[Records from a data collection]
++++++++

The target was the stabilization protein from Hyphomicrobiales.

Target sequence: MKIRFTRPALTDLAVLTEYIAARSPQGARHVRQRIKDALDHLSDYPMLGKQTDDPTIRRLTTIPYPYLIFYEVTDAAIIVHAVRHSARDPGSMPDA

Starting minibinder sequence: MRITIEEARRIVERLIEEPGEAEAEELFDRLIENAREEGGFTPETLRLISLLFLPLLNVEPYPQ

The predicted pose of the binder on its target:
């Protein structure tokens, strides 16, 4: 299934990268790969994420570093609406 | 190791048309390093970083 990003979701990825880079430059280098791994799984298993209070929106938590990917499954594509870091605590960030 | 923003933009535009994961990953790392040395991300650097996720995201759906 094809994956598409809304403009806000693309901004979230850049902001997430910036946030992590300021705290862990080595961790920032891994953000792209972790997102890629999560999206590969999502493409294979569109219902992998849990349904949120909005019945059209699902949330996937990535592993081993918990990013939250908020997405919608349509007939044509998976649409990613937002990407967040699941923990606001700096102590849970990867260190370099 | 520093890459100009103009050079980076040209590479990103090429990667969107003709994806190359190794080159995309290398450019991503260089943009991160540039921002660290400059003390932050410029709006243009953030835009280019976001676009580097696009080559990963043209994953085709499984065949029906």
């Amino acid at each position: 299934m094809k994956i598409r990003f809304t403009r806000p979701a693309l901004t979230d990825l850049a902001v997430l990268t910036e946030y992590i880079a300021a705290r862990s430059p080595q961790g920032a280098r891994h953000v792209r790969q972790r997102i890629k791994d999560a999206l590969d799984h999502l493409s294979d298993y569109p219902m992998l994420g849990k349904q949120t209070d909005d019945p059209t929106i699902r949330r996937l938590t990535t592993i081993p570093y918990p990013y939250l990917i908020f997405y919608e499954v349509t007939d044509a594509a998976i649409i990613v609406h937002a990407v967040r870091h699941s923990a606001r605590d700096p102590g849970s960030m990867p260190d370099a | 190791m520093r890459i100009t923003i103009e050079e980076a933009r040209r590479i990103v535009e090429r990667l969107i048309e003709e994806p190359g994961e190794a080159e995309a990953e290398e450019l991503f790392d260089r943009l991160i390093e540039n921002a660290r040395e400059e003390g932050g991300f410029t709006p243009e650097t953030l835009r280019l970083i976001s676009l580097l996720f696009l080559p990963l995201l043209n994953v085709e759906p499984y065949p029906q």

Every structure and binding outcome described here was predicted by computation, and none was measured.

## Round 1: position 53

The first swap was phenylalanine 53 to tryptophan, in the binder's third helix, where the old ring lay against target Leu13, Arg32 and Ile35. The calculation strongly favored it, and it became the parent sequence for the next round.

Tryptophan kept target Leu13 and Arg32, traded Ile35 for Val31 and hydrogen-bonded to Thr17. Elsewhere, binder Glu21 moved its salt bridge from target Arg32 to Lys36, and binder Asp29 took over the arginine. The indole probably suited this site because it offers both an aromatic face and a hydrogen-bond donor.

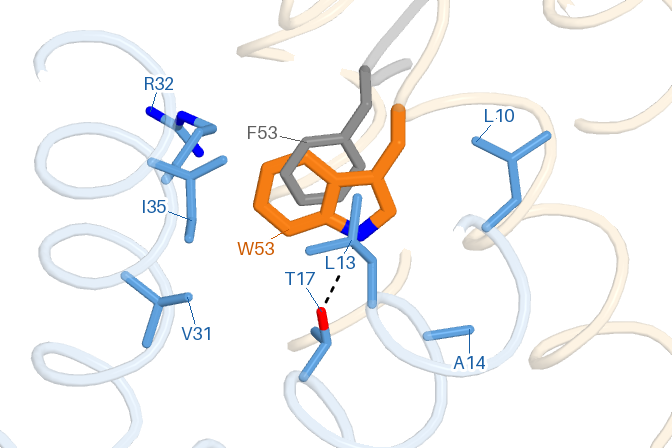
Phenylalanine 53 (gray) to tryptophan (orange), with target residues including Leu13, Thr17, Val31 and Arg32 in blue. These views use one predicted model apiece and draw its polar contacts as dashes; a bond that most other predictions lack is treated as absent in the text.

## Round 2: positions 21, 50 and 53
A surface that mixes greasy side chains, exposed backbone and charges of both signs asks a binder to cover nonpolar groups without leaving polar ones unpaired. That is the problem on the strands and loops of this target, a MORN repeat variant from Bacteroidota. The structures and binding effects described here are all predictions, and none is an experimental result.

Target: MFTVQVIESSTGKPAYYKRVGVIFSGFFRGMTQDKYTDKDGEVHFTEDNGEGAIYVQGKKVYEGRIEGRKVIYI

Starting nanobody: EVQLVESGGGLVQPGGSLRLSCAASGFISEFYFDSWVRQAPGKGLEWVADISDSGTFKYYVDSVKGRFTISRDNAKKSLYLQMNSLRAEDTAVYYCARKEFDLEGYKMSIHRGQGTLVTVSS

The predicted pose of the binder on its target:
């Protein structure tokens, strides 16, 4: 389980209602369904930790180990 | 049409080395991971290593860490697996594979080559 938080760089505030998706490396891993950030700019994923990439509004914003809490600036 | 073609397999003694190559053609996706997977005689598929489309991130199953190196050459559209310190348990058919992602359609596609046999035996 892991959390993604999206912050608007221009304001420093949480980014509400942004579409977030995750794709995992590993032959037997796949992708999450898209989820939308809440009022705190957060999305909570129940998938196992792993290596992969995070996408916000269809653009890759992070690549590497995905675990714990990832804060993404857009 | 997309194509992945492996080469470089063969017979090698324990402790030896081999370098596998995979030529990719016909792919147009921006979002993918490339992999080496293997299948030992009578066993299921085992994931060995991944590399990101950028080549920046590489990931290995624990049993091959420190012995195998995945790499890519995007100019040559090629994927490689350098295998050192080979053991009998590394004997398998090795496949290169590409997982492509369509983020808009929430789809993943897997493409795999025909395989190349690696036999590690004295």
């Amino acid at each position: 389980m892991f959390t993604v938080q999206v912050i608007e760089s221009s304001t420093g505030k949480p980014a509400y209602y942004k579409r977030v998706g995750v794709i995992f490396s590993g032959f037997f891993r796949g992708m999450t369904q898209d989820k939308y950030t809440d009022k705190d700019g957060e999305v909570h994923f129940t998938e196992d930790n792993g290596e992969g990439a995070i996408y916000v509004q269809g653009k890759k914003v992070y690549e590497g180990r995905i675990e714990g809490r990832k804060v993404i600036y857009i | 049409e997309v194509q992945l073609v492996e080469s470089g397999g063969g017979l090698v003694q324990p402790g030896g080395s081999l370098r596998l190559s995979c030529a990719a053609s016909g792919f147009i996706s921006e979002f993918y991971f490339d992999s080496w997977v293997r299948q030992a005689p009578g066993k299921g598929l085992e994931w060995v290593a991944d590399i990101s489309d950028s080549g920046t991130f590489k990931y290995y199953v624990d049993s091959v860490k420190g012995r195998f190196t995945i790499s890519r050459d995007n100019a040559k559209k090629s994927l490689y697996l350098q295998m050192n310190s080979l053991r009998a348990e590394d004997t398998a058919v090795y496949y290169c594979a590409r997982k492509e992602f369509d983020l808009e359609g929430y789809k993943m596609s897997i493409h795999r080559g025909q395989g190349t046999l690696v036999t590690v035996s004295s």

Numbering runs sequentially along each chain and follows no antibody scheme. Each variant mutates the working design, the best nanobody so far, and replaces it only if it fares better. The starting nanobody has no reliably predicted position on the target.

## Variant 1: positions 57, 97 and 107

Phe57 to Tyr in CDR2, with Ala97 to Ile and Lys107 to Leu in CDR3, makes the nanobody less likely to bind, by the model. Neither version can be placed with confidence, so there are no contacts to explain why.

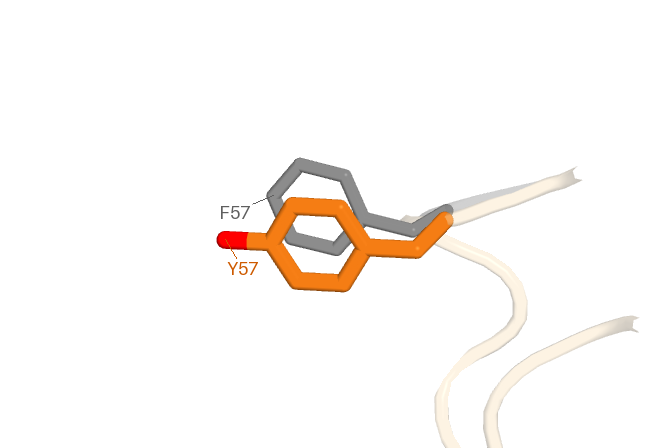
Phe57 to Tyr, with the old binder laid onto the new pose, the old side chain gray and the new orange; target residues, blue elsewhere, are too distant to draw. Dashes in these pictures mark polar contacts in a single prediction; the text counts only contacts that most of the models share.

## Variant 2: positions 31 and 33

++++++++

Requirement =>
Aside from the pictures, copy all of the entries exactly.

Answer to this problem =>
The target was the stabilization protein from Hyphomicrobiales.

Target sequence: MKIRFTRPALTDLAVLTEYIAARSPQGARHVRQRIKDALDHLSDYPMLGKQTDDPTIRRLTTIPYPYLIFYEVTDAAIIVHAVRHSARDPGSMPDA

Starting minibinder sequence: MRITIEEARRIVERLIEEPGEAEAEELFDRLIENAREEGGFTPETLRLISLLFLPLLNVEPYPQ

The predicted pose of the binder on its target:
């Protein structure tokens, strides 16, 4: 299934990268790969994420570093609406 | 190791048309390093970083 990003979701990825880079430059280098791994799984298993209070929106938590990917499954594509870091605590960030 | 923003933009535009994961990953790392040395991300650097996720995201759906 094809994956598409809304403009806000693309901004979230850049902001997430910036946030992590300021705290862990080595961790920032891994953000792209972790997102890629999560999206590969999502493409294979569109219902992998849990349904949120909005019945059209699902949330996937990535592993081993918990990013939250908020997405919608349509007939044509998976649409990613937002990407967040699941923990606001700096102590849970990867260190370099 | 520093890459100009103009050079980076040209590479990103090429990667969107003709994806190359190794080159995309290398450019991503260089943009991160540039921002660290400059003390932050410029709006243009953030835009280019976001676009580097696009080559990963043209994953085709499984065949029906």
């Amino acid at each position: 299934m094809k994956i598409r990003f809304t403009r806000p979701a693309l901004t979230d990825l850049a902001v997430l990268t910036e946030y992590i880079a300021a705290r862990s430059p080595q961790g920032a280098r891994h953000v792209r790969q972790r997102i890629k791994d999560a999206l590969d799984h999502l493409s294979d298993y569109p219902m992998l994420g849990k349904q949120t209070d909005d019945p059209t929106i699902r949330r996937l938590t990535t592993i081993p570093y918990p990013y939250l990917i908020f997405y919608e499954v349509t007939d044509a594509a998976i649409i990613v609406h937002a990407v967040r870091h699941s923990a606001r605590d700096p102590g849970s960030m990867p260190d370099a | 190791m520093r890459i100009t923003i103009e050079e980076a933009r040209r590479i990103v535009e090429r990667l969107i048309e003709e994806p190359g994961e190794a080159e995309a990953e290398e450019l991503f790392d260089r943009l991160i390093e540039n921002a660290r040395e400059e003390g932050g991300f410029t709006p243009e650097t953030l835009r280019l970083i976001s676009l580097l996720f696009l080559p990963l995201l043209n994953v085709e759906p499984y065949p029906q």

Every structure and binding outcome described here was predicted by computation, and none was measured.

## Round 1: position 53

The first swap was phenylalanine 53 to tryptophan, in the binder's third helix, where the old ring lay against target Leu13, Arg32 and Ile35. The calculation strongly favored it, and it became the parent sequence for the next round.

Tryptophan kept target Leu13 and Arg32, traded Ile35 for Val31 and hydrogen-bonded to Thr17. Elsewhere, binder Glu21 moved its salt bridge from target Arg32 to Lys36, and binder Asp29 took over the arginine. The indole probably suited this site because it offers both an aromatic face and a hydrogen-bond donor.

Phenylalanine 53 (gray) to tryptophan (orange), with target residues including Leu13, Thr17, Val31 and Arg32 in blue. These views use one predicted model apiece and draw its polar contacts as dashes; a bond that most other predictions lack is treated as absent in the text.

## Round 2: positions 21, 50 and 53
A surface that mixes greasy side chains, exposed backbone and charges of both signs asks a binder to cover nonpolar groups without leaving polar ones unpaired. That is the problem on the strands and loops of this target, a MORN repeat variant from Bacteroidota. The structures and binding effects described here are all predictions, and none is an experimental result.

Target: MFTVQVIESSTGKPAYYKRVGVIFSGFFRGMTQDKYTDKDGEVHFTEDNGEGAIYVQGKKVYEGRIEGRKVIYI

Starting nanobody: EVQLVESGGGLVQPGGSLRLSCAASGFISEFYFDSWVRQAPGKGLEWVADISDSGTFKYYVDSVKGRFTISRDNAKKSLYLQMNSLRAEDTAVYYCARKEFDLEGYKMSIHRGQGTLVTVSS

The predicted pose of the binder on its target:
């Protein structure tokens, strides 16, 4: 389980209602369904930790180990 | 049409080395991971290593860490697996594979080559 938080760089505030998706490396891993950030700019994923990439509004914003809490600036 | 073609397999003694190559053609996706997977005689598929489309991130199953190196050459559209310190348990058919992602359609596609046999035996 892991959390993604999206912050608007221009304001420093949480980014509400942004579409977030995750794709995992590993032959037997796949992708999450898209989820939308809440009022705190957060999305909570129940998938196992792993290596992969995070996408916000269809653009890759992070690549590497995905675990714990990832804060993404857009 | 997309194509992945492996080469470089063969017979090698324990402790030896081999370098596998995979030529990719016909792919147009921006979002993918490339992999080496293997299948030992009578066993299921085992994931060995991944590399990101950028080549920046590489990931290995624990049993091959420190012995195998995945790499890519995007100019040559090629994927490689350098295998050192080979053991009998590394004997398998090795496949290169590409997982492509369509983020808009929430789809993943897997493409795999025909395989190349690696036999590690004295």
């Amino acid at each position: 389980m892991f959390t993604v938080q999206v912050i608007e760089s221009s304001t420093g505030k949480p980014a509400y209602y942004k579409r977030v998706g995750v794709i995992f490396s590993g032959f037997f891993r796949g992708m999450t369904q898209d989820k939308y950030t809440d009022k705190d700019g957060e999305v909570h994923f129940t998938e196992d930790n792993g290596e992969g990439a995070i996408y916000v509004q269809g653009k890759k914003v992070y690549e590497g180990r995905i675990e714990g809490r990832k804060v993404i600036y857009i | 049409e997309v194509q992945l073609v492996e080469s470089g397999g063969g017979l090698v003694q324990p402790g030896g080395s081999l370098r596998l190559s995979c030529a990719a053609s016909g792919f147009i996706s921006e979002f993918y991971f490339d992999s080496w997977v293997r299948q030992a005689p009578g066993k299921g598929l085992e994931w060995v290593a991944d590399i990101s489309d950028s080549g920046t991130f590489k990931y290995y199953v624990d049993s091959v860490k420190g012995r195998f190196t995945i790499s890519r050459d995007n100019a040559k559209k090629s994927l490689y697996l350098q295998m050192n310190s080979l053991r009998a348990e590394d004997t398998a058919v090795y496949y290169c594979a590409r997982k492509e992602f369509d983020l808009e359609g929430y789809k993943m596609s897997i493409h795999r080559g025909q395989g190349t046999l690696v036999t590690v035996s004295s």

Numbering runs sequentially along each chain and follows no antibody scheme. Each variant mutates the working design, the best nanobody so far, and replaces it only if it fares better. The starting nanobody has no reliably predicted position on the target.

## Variant 1: positions 57, 97 and 107

Phe57 to Tyr in CDR2, with Ala97 to Ile and Lys107 to Leu in CDR3, makes the nanobody less likely to bind, by the model. Neither version can be placed with confidence, so there are no contacts to explain why.

Phe57 to Tyr, with the old binder laid onto the new pose, the old side chain gray and the new orange; target residues, blue elsewhere, are too distant to draw. Dashes in these pictures mark polar contacts in a single prediction; the text counts only contacts that most of the models share.

## Variant 2: positions 31 and 33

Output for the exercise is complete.